---------- Input data

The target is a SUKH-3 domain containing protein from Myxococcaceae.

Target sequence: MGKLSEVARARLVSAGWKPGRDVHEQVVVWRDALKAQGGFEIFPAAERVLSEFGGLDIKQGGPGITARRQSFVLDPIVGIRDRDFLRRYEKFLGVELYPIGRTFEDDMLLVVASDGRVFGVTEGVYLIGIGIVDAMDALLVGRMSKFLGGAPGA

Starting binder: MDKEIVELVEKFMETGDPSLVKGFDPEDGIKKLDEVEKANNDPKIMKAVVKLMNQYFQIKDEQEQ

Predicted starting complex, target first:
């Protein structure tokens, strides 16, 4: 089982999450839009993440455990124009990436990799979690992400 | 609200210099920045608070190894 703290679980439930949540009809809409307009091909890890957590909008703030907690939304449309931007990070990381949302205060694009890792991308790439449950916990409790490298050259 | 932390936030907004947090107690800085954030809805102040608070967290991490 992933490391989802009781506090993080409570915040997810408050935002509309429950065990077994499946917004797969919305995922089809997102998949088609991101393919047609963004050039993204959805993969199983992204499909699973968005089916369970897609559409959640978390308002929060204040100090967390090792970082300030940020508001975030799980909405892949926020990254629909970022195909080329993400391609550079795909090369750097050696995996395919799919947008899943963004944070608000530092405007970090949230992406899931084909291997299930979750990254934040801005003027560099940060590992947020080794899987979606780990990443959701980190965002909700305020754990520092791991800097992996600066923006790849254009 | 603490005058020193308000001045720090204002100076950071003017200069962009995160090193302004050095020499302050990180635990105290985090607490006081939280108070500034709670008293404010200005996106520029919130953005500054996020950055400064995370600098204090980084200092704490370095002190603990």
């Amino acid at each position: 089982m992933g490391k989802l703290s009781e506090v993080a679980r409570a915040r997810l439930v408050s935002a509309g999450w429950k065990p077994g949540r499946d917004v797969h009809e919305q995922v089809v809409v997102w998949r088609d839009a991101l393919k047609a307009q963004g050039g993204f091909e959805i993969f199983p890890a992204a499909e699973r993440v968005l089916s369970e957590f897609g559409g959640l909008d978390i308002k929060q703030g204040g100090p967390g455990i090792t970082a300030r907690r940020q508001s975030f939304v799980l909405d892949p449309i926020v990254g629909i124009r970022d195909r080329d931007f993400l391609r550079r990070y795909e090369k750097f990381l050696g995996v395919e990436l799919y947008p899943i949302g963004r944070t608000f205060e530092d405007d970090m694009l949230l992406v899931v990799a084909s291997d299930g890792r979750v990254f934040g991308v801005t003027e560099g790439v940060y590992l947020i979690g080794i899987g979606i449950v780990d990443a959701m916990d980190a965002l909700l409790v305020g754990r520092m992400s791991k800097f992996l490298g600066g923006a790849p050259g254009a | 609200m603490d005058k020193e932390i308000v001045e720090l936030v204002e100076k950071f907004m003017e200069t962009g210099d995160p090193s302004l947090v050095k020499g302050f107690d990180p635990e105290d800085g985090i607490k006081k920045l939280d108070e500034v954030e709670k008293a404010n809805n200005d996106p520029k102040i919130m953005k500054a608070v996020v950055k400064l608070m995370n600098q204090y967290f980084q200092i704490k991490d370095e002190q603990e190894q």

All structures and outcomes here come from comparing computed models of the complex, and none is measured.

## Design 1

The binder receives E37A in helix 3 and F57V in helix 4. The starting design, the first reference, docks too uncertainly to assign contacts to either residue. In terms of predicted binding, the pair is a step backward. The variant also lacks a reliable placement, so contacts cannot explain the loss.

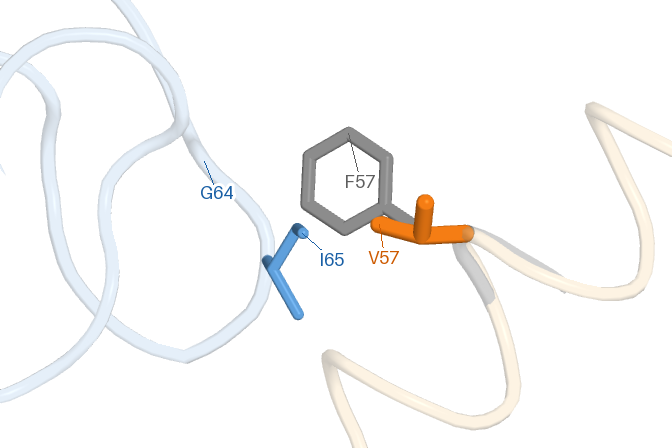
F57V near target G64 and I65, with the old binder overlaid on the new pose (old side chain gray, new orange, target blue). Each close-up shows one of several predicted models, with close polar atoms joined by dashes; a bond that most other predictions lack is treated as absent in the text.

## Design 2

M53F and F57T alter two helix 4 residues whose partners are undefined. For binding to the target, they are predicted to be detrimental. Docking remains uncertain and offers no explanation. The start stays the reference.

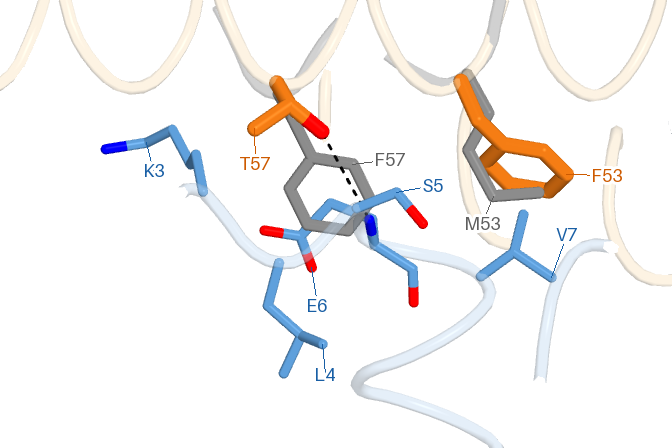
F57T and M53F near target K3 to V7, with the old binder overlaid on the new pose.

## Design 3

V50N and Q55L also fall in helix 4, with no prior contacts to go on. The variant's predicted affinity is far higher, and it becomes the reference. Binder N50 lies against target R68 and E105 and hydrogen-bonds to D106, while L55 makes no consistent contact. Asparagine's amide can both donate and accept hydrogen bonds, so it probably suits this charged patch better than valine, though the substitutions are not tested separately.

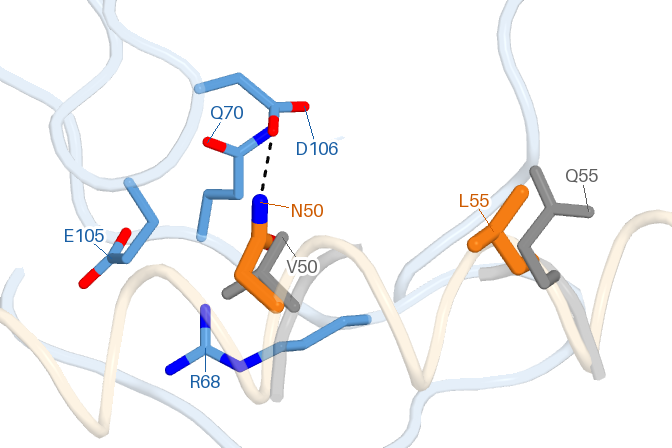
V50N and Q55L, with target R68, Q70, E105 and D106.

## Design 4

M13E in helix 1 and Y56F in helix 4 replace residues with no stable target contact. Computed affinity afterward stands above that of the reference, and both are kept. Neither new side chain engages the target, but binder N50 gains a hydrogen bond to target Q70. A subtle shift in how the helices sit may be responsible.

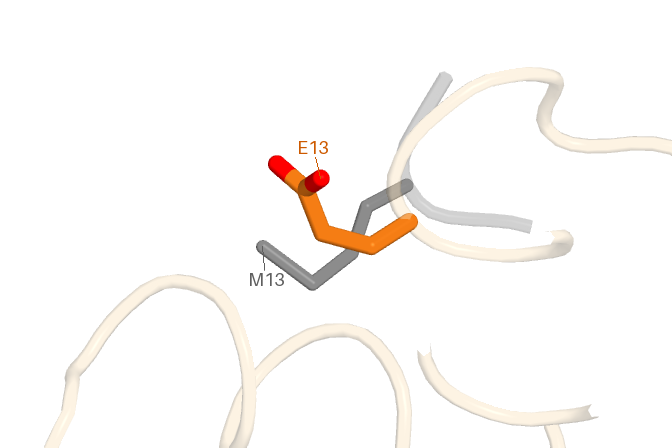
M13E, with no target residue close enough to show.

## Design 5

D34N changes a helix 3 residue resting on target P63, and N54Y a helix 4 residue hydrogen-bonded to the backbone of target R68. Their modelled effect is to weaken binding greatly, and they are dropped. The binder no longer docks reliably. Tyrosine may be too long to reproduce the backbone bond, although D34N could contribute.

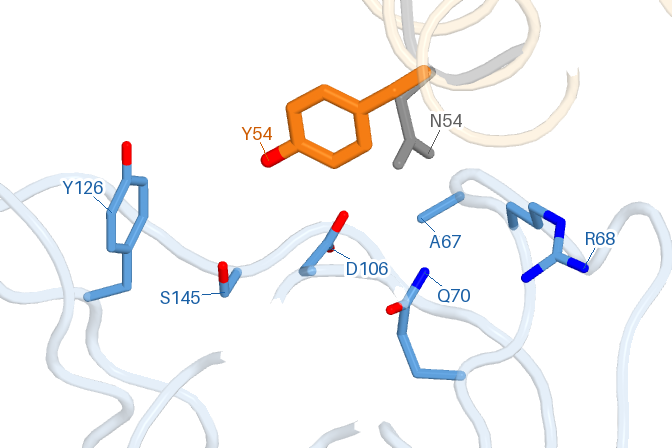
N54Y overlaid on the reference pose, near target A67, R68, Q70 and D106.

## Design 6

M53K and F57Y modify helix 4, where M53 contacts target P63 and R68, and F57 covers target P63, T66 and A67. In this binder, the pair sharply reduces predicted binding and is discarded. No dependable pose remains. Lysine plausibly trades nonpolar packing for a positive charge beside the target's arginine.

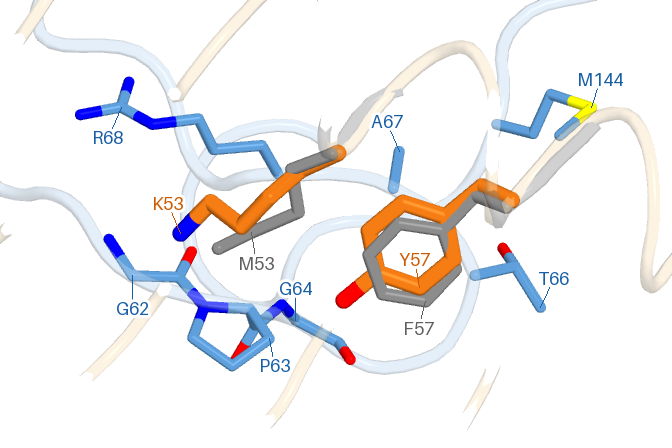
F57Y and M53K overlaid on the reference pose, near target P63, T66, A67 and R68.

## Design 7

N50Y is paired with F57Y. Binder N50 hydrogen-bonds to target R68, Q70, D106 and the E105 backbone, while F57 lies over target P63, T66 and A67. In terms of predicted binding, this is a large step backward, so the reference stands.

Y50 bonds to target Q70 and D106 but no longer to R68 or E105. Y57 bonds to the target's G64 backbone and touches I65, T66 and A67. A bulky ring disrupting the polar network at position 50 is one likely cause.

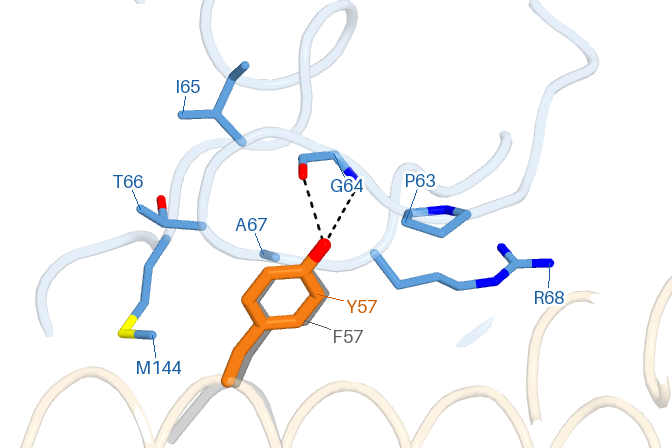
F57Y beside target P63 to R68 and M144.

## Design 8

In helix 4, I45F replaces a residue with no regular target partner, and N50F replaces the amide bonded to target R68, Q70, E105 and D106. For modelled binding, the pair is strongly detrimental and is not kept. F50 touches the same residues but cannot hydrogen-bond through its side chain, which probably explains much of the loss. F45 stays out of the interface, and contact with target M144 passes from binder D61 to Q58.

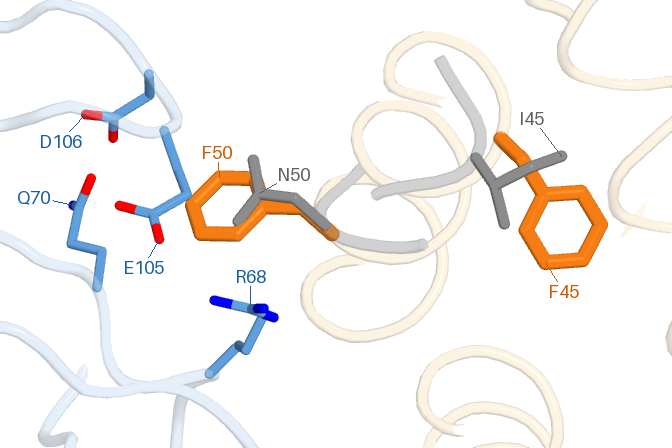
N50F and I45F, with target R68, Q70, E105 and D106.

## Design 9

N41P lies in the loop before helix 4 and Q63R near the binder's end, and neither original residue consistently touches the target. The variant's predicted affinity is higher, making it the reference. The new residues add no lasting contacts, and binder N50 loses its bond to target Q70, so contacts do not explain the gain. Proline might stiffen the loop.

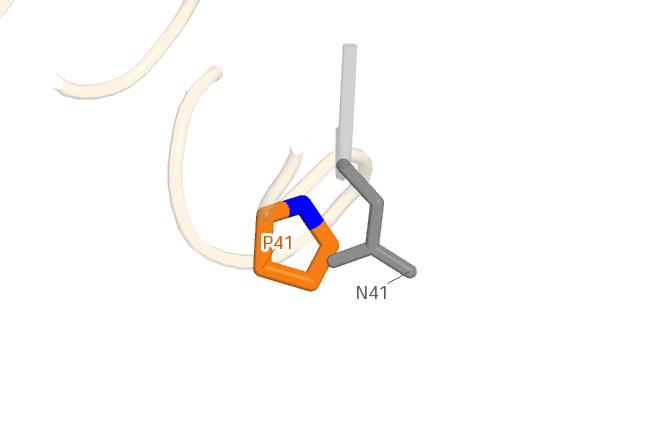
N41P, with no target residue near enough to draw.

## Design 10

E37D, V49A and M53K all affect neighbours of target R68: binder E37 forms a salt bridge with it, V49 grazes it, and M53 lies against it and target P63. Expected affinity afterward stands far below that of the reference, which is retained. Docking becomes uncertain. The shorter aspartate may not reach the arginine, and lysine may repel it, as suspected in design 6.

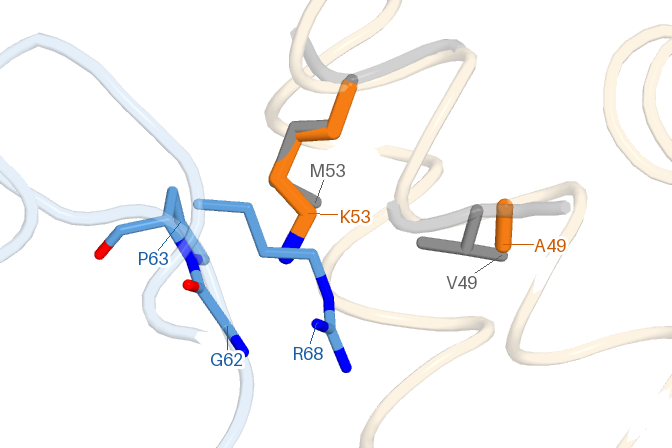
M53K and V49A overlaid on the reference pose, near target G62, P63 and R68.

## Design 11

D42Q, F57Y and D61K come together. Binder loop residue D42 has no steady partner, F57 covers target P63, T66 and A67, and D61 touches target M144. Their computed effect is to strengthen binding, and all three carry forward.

--------------------

» Brief
Lines from the top of the entries through the line with "Predicted starting complex, target" are to be transcribed exactly, and nothing more.

» Task result
The target is a SUKH-3 domain containing protein from Myxococcaceae.

Target sequence: MGKLSEVARARLVSAGWKPGRDVHEQVVVWRDALKAQGGFEIFPAAERVLSEFGGLDIKQGGPGITARRQSFVLDPIVGIRDRDFLRRYEKFLGVELYPIGRTFEDDMLLVVASDGRVFGVTEGVYLIGIGIVDAMDALLVGRMSKFLGGAPGA

Starting binder: MDKEIVELVEKFMETGDPSLVKGFDPEDGIKKLDEVEKANNDPKIMKAVVKLMNQYFQIKDEQEQ

Predicted starting complex, target first:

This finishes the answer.